WHAT YOU SHOULD DO ->
Go through the following data and transcribe exactly the stretch of lines from the one holding "7. What does" to the one holding "W99F beside target", both included.

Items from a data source
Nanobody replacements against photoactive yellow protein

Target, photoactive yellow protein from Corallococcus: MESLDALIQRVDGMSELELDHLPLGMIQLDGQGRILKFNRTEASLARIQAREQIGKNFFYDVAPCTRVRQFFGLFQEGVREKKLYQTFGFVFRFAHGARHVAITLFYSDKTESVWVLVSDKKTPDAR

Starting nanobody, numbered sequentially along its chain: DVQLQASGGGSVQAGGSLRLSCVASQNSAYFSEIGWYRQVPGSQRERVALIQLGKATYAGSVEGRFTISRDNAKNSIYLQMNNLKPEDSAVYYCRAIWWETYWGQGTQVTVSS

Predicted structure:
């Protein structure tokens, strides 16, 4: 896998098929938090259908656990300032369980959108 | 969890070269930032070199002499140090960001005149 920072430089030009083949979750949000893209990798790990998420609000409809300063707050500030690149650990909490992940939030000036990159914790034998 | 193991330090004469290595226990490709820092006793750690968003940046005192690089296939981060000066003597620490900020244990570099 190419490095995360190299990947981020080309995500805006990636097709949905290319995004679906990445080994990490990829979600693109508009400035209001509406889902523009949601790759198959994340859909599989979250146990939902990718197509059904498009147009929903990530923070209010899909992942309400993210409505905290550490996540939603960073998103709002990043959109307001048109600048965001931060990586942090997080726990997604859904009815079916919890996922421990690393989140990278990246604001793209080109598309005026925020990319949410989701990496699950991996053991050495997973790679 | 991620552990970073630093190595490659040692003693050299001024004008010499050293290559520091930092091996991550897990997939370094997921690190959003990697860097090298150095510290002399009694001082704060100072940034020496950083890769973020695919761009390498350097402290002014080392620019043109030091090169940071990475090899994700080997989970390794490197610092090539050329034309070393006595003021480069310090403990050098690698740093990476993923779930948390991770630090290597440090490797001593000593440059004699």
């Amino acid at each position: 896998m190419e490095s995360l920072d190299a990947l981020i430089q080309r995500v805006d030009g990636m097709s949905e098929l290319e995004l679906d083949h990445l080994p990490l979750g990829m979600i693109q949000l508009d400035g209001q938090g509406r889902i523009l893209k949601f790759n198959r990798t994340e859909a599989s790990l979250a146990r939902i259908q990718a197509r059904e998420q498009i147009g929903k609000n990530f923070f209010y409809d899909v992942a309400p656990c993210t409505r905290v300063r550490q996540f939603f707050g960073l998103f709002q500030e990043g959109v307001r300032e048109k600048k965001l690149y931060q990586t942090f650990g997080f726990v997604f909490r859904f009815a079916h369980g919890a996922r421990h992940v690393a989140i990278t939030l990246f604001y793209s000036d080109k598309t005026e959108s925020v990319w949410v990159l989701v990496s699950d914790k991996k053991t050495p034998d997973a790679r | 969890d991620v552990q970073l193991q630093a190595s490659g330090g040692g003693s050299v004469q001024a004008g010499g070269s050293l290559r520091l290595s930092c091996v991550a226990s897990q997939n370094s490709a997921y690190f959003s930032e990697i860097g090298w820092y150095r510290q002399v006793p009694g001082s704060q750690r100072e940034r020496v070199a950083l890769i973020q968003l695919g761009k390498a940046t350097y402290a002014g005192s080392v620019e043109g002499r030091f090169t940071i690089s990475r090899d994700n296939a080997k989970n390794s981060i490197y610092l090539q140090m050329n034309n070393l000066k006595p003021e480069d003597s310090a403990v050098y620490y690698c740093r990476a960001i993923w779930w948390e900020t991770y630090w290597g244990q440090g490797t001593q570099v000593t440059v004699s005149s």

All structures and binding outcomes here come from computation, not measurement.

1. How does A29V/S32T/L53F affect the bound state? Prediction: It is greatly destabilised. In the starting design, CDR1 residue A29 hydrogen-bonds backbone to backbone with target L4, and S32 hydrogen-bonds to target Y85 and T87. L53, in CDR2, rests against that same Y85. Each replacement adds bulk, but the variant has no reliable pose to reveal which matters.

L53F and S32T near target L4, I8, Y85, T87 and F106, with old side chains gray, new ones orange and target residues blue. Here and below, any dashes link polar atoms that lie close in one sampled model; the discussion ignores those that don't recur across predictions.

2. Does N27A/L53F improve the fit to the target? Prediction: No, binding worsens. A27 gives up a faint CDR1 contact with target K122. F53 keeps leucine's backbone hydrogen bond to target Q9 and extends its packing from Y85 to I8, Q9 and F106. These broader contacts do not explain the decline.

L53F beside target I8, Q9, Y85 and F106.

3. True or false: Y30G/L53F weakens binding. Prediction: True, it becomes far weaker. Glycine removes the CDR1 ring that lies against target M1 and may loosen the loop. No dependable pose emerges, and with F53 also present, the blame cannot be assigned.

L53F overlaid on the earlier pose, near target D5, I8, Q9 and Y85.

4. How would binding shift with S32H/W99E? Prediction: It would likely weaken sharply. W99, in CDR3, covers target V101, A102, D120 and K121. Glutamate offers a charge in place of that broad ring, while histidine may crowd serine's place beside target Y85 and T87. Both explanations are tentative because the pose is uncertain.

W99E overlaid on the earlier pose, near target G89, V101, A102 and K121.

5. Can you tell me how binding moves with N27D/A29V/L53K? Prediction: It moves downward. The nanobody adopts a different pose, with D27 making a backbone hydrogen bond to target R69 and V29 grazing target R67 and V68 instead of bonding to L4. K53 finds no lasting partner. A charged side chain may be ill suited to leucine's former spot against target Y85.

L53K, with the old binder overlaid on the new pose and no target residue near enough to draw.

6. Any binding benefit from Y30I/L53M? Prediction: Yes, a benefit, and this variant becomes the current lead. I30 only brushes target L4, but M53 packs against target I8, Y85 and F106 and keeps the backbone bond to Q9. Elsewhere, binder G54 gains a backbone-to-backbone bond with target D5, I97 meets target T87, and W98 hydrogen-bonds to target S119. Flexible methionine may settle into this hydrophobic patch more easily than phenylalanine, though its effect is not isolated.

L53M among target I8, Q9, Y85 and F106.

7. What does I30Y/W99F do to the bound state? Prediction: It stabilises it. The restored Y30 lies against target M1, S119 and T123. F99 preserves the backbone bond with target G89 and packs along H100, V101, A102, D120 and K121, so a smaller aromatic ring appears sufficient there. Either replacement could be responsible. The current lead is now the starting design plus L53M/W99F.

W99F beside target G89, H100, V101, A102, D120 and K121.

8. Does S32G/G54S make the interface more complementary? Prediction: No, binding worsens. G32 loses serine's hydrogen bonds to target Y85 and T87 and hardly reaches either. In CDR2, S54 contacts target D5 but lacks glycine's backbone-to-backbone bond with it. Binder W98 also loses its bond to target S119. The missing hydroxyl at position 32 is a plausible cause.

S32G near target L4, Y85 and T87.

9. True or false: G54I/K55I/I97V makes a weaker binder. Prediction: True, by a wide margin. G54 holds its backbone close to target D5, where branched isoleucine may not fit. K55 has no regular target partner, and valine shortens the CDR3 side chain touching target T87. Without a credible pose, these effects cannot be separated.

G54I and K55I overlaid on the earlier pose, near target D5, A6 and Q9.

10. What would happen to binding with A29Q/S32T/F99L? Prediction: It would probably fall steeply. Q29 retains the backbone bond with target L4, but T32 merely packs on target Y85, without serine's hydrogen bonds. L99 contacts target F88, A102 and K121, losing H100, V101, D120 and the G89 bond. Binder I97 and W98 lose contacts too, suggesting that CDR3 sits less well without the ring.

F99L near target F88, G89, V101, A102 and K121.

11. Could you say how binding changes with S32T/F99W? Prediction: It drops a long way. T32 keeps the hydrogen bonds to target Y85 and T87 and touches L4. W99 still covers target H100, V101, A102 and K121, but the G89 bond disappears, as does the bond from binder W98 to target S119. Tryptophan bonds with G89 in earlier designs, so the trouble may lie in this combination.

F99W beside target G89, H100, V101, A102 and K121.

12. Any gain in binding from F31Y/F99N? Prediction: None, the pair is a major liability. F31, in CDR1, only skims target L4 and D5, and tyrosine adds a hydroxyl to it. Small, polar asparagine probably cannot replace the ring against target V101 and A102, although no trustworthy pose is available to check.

TASK OUTPUT ->
7. What does I30Y/W99F do to the bound state? Prediction: It stabilises it. The restored Y30 lies against target M1, S119 and T123. F99 preserves the backbone bond with target G89 and packs along H100, V101, A102, D120 and K121, so a smaller aromatic ring appears sufficient there. Either replacement could be responsible. The current lead is now the starting design plus L53M/W99F.

W99F beside target G89, H100, V101, A102, D120 and K121.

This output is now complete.